Tagami Tetsuya, Hagiwara Hanae, Kimura Takashi, Usui Takeshi, Shimatsu Akira, Naruse Mitsuhide
Clinical Research Institute, Division of Endocrinology and Metabolism, Kyoto Medical Center, National Hospital Organization, Kyoto 612-8555, Japan.
Thyroid. 2007 Aug;17(8):767-72. doi: 10.1089/thy.2007.0003.

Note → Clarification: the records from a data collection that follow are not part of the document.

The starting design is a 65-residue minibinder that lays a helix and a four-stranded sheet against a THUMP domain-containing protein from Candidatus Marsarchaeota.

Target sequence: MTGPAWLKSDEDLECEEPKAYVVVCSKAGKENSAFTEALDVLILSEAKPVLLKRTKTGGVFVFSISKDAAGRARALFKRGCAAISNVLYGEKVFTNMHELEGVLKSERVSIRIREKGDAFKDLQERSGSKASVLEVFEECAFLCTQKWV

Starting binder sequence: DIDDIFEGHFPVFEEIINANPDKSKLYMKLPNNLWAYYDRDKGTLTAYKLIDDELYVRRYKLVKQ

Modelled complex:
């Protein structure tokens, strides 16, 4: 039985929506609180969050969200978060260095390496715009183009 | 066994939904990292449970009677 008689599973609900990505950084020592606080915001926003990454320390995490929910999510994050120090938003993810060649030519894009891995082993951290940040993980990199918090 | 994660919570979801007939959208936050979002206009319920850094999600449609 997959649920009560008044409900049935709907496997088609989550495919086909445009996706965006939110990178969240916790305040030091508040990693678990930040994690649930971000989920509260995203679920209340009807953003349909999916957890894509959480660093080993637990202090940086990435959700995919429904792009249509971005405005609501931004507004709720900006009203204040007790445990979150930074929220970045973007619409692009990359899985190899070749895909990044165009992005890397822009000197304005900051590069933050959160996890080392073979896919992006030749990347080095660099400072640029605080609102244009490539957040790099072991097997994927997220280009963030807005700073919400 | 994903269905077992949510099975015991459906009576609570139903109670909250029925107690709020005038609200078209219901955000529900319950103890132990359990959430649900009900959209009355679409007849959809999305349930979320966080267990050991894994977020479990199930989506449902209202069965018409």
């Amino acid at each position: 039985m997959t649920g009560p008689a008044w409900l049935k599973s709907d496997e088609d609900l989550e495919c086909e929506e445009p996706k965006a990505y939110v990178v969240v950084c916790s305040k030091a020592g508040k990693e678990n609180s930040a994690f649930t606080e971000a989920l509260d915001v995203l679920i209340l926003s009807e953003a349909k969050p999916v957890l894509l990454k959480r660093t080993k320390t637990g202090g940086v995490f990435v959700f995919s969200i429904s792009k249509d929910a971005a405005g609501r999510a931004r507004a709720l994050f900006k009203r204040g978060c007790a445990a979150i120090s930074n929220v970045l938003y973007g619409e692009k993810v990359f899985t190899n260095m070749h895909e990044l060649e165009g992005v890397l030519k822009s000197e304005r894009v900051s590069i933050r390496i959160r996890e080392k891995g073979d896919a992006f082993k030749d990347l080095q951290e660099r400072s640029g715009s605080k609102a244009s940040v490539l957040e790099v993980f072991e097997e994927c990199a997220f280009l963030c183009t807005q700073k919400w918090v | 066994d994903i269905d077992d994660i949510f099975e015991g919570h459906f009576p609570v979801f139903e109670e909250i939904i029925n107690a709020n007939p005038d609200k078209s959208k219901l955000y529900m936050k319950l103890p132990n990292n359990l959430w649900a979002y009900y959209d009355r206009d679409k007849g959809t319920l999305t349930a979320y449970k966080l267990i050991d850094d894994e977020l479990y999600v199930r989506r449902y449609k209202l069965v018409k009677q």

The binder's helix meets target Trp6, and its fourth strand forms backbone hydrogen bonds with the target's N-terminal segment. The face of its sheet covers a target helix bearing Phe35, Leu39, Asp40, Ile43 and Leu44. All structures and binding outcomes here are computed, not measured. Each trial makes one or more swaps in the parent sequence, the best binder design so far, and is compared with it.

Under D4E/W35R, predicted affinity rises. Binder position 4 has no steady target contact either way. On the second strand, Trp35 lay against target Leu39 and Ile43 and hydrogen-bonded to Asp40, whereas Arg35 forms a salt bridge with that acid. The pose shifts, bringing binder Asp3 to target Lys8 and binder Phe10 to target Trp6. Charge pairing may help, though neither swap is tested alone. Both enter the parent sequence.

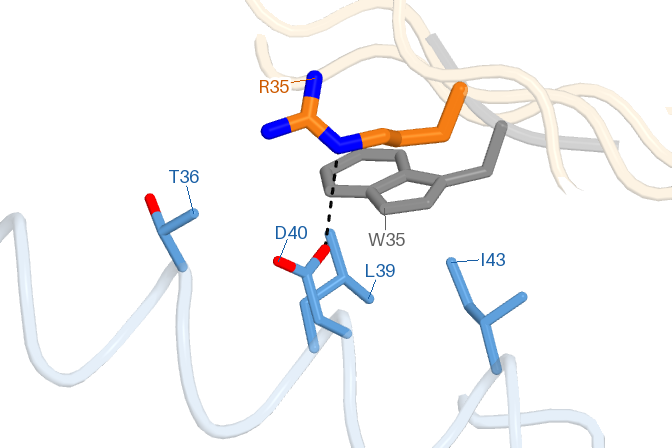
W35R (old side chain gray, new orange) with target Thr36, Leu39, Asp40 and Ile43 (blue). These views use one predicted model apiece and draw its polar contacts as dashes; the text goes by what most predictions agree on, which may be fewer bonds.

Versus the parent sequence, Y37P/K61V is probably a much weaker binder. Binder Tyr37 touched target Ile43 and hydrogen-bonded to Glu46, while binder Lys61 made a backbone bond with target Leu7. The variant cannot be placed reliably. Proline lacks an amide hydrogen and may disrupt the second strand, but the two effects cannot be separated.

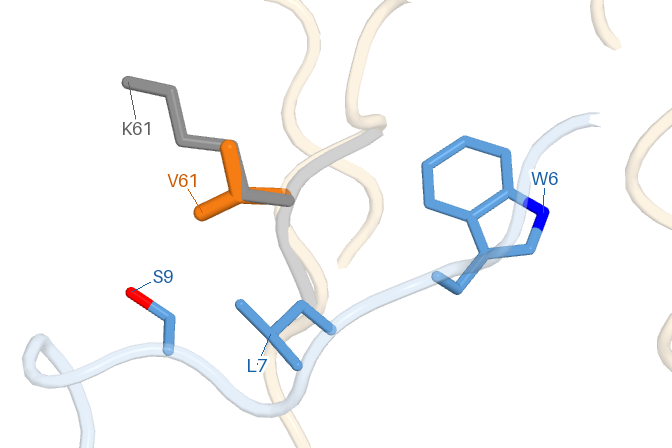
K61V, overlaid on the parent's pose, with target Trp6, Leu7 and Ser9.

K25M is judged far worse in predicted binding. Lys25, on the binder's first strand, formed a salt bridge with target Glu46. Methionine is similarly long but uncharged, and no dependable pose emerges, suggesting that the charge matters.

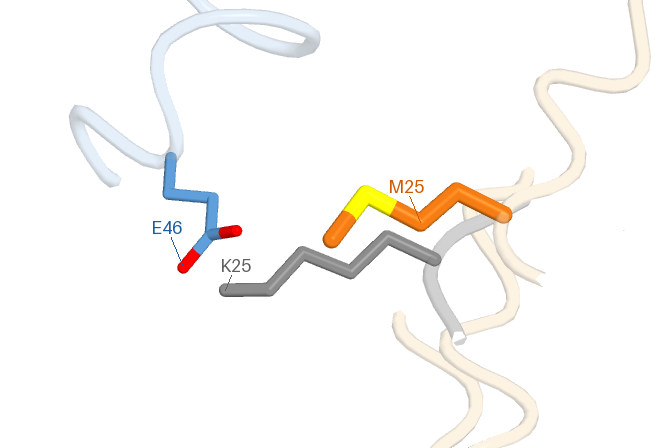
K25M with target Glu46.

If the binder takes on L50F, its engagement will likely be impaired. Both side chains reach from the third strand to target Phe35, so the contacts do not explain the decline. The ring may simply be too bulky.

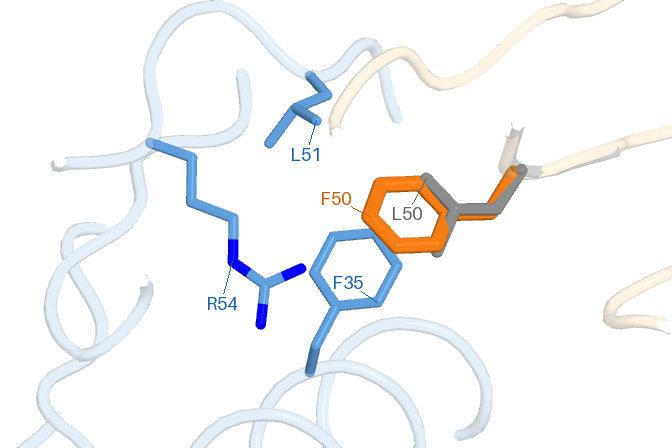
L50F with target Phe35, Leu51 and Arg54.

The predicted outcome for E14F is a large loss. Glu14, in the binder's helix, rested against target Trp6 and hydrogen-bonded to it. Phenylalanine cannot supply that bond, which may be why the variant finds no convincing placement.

Graves' disease (GD) is one of the most common thyroid diseases that cause hyperthyroidism. Gestational transient thyrotoxicosis (GTT) is nonautoimmune hyperthyroidism that occurs in women with a normal pregnancy. Postpartum transient thyroiditis (PTT) is a destructive thyroiditis induced by autoimmune mechanism in the postpartum period. Hyperthyroidism due to GD usually tends to improve during the course of gestation and exacerbate after delivery. When the patient with treated GD presents with thyrotoxicosis in the early pregnancy or in the postpartum period, differential diagnosis of exacerbation of GD with GTT or PTT is important because the latter disorders are fundamentally transient. To evaluate the incidence of GTT and PTT in a GD population, we investigated the thyroid functions, thyrotropin receptor antibodies (TRAb), and human chorionic gonadotropin (hCG) during pregnancy and for 1 year after delivery for 39 pregnancies in 34 women with GD. The incidence of GTT was 26% (10/39) of pregnancies. The peak value of hCG in the GTT group ([23.7 +/- 14.5] x 10(4) IU/mL, n = 9) was significantly higher than that in the non-GTT group ([13.3 +/- 4.7] x 10(4) IU/mL, n = 19). The incidence of PTT was 44% (17/39) of deliveries. The free triiodothyronine (FT(3))/free thyroxine (FT(4)) ratio of the exacerbation group of GD (3.1 +/- 1.0, n = 10) at the time of thyrotoxicosis after delivery was significantly higher than that of the PTT group (2.5 +/- 0.4, n = 16). The peak TRAb value of the exacerbation group of GD (72.5 +/- 121.7 IU/L, n = 10) at the time of thyrotoxicosis after delivery was also significantly higher than that of the PTT group (1.4 +/- 0.8 IU/L, n = 16). In conclusion, the high peak value of hCG is valuable for suspecting GTT, and the high FT(3)/FT(4) ratio is valuable for suspecting recurrence in the patients with GD. In both situations, changes of TRAb were also valuable in differentiating the recurrence of GD from GTT or PTT.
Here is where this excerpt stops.